##### Record set

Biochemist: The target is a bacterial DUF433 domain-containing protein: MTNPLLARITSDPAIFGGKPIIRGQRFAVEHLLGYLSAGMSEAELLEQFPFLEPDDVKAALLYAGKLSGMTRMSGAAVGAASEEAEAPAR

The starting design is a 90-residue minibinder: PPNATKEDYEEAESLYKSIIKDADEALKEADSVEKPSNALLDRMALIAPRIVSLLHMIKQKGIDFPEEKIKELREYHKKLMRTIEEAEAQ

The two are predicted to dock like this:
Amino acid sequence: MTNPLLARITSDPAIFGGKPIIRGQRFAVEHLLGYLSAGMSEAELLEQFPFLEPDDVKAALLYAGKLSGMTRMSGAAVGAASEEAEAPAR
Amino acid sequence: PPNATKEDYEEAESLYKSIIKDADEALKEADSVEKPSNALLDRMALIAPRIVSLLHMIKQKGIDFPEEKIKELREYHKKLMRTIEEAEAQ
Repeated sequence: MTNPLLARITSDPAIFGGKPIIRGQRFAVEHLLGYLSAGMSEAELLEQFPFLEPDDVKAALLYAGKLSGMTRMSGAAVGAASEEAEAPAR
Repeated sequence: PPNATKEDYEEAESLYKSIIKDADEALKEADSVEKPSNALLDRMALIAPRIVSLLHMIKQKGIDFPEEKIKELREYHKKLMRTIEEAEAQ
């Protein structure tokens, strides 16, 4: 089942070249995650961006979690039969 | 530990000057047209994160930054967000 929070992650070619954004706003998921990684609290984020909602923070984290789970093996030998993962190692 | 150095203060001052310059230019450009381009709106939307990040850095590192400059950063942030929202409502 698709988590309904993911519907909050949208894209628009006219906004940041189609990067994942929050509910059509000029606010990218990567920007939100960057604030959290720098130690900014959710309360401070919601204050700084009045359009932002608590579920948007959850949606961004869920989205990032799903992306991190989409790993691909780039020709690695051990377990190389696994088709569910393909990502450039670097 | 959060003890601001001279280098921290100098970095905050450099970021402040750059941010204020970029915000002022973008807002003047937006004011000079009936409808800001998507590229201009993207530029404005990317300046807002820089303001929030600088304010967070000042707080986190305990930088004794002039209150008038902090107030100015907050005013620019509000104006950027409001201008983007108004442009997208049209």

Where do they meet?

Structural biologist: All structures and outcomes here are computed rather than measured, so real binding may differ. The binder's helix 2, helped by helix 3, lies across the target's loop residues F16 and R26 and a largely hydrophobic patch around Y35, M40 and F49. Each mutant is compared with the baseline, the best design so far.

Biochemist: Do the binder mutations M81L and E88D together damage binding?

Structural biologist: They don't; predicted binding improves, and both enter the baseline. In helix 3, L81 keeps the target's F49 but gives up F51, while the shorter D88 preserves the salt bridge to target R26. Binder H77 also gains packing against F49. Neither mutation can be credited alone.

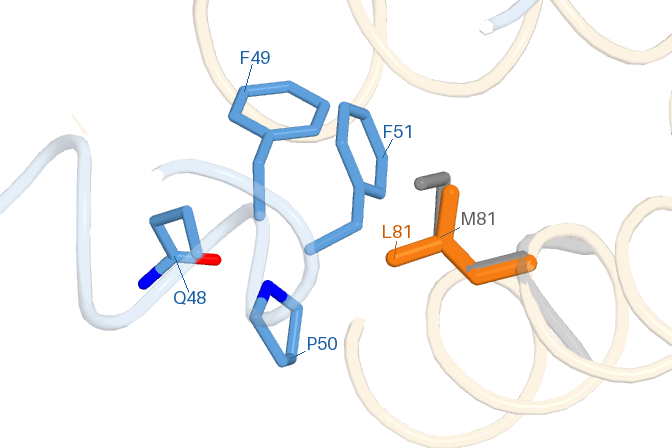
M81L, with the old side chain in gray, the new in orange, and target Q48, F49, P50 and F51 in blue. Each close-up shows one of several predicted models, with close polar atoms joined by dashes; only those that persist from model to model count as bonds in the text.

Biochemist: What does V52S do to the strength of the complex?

##########

> Work item: Check every line of the data and give the number of them that hold the string "Each", with no other words.

> Answer to this problem: 2